Es folgt der letzte Topos: Merkel, die sachliche, rationale Entscheiderin. „Die Kanzlerin war von Haus aus Wissenschaftlerin – wird uns diese Haltung fehlen?“ Ja. Man werde ihre Fähigkeit vermissen, langfristig zu denken. Kaum eine Entscheidung Merkels, die wie ein Bumerang zurückkommt, doch im ARD-Studio trauert man bereits jetzt der Strategin nach, die nur zufälligerweise die krisenreichste Zeit der europäischen Geschichte nach dem Mauerfall betreut hat. Dass der Zapfenstreich mittlerweile nur noch als Nebenbild gezeigt wird, indes die Journalisten im Hauptbild diskutieren, sagt einiges über das Selbstverständnis des öffentlich-rechtlichen Journalismus auf. Nicht der Zapfenstreich, sondern das Gespräch ist nun Hauptereignis, für das der Zuschauer eingeschaltet hat. Erst bei der Nationalhymne merkt der Moderator im Studio, dass man vielleicht mal zurückschalten sollte.

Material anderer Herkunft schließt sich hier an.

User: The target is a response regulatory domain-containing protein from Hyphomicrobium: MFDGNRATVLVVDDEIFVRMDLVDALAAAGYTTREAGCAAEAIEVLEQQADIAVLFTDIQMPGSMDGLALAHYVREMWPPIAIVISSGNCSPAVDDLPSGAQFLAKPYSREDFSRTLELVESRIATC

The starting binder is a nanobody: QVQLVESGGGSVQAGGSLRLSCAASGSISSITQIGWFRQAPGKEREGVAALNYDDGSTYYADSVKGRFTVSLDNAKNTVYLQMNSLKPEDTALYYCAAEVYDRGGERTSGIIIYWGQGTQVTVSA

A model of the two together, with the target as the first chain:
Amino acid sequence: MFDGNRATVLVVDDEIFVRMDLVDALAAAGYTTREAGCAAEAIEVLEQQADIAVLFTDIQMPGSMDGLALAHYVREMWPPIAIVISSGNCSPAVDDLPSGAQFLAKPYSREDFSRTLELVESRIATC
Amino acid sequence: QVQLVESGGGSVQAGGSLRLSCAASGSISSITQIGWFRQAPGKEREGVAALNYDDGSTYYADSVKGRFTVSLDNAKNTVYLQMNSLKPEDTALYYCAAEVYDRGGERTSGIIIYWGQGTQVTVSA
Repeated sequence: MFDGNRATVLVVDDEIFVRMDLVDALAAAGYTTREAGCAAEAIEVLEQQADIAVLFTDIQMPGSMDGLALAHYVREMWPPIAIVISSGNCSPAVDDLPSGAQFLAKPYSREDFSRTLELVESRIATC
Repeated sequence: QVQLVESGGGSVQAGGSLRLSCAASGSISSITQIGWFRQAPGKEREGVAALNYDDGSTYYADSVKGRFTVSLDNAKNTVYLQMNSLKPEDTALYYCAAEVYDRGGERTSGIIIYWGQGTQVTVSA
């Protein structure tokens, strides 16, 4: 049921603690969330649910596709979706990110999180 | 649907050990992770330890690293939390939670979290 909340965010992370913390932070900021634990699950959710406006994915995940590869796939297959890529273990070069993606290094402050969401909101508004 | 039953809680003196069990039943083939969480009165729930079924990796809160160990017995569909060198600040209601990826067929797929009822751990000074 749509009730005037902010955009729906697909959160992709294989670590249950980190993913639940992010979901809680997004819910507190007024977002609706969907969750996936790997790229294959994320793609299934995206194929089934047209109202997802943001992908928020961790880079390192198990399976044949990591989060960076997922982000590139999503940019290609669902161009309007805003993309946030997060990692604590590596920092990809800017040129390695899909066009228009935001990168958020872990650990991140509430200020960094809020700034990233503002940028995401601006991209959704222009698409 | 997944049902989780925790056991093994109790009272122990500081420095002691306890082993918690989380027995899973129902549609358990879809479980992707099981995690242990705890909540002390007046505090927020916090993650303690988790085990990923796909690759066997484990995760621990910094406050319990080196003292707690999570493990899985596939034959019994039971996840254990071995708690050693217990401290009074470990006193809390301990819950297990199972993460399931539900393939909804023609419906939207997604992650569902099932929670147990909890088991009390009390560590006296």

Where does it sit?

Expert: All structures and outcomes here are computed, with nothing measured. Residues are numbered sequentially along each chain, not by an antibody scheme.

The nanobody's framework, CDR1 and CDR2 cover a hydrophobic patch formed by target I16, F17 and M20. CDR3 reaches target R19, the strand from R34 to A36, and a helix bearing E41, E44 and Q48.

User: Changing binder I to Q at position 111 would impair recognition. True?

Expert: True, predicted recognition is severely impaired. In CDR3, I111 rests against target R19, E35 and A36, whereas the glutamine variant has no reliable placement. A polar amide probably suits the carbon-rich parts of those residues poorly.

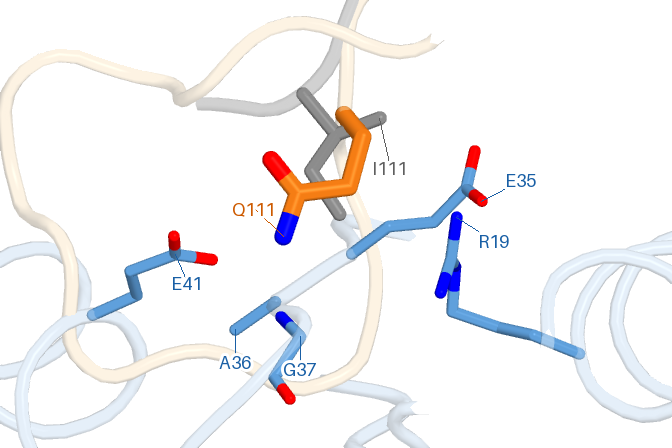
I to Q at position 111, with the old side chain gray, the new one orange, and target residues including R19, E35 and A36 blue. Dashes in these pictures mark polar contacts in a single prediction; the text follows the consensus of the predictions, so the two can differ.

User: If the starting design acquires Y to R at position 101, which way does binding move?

Doch nicht nur die Beteiligten und Berichterstatter sind vom Ereignis überwältigt. In den übrigen Medien sieht es nicht anders aus. Sie sehen einen Zapfenstreich, der ebenso wenig existiert wie die stilisierte Kanzlerin. Sie nehmen die inszenierten Bilder wahr und blenden andere aus. Vom Lob für den musikalischen Geschmack Merkels bis hin zum Bekenntnis ist an dem Abend alles drin. Eine Bild-Journalistin bezeichnet sie als „größtes Vorbild“. Der Chefredakteur der Welt postete nochmals ein „Danke Merkel“. Die Speerspitze der FFF-Jugend sprach von einem beklemmenden Abschied, man wisse Merkel für so vieles zu schätzen. Auch Oppositionspolitiker machten aus ihrer Schwärmerei keinen Hehl. Für republikanische Verhältnisse eine bemerkenswerte Einheit, die weit über staatsmännische Anerkennung hinausging. In der katholischen Kirche hat man insbesondere in den letzten Jahrzehnten eine gewisse „Papolatrie“ beklagt, die den Papst selbst zu einem unhinterfragbaren Idol macht. Auch bar jedweder Auswahl durch den Heiligen Geist hat offensichtlich hierzulande ein sehr ähnliches Phänomen Raum gewonnen. Freilich verbieten sich Vergleiche mit einer Monarchie. Die Fürsten vergangener Zeiten waren aufständischer gegen ihren König. Der oft angekündigte Aufstand innerhalb ihres Fürstenrates blieb dagegen 16 Jahre aus. Otto der Große und Karl V. hätten von einer solchen Gefolgschaft nur träumen können.
Schließlich ist es vorbei. Man will zum Abschluss sagen: Ade Principessa; Großer Gott, wir loben dich. Doch irgendwie beschleicht einen das Gefühl, dass gewisse Schatten nie verschwinden. Sie vergehen nicht im flackernden Fackelfeuer, sondern legen sich auf die Fassaden des Innenhofs.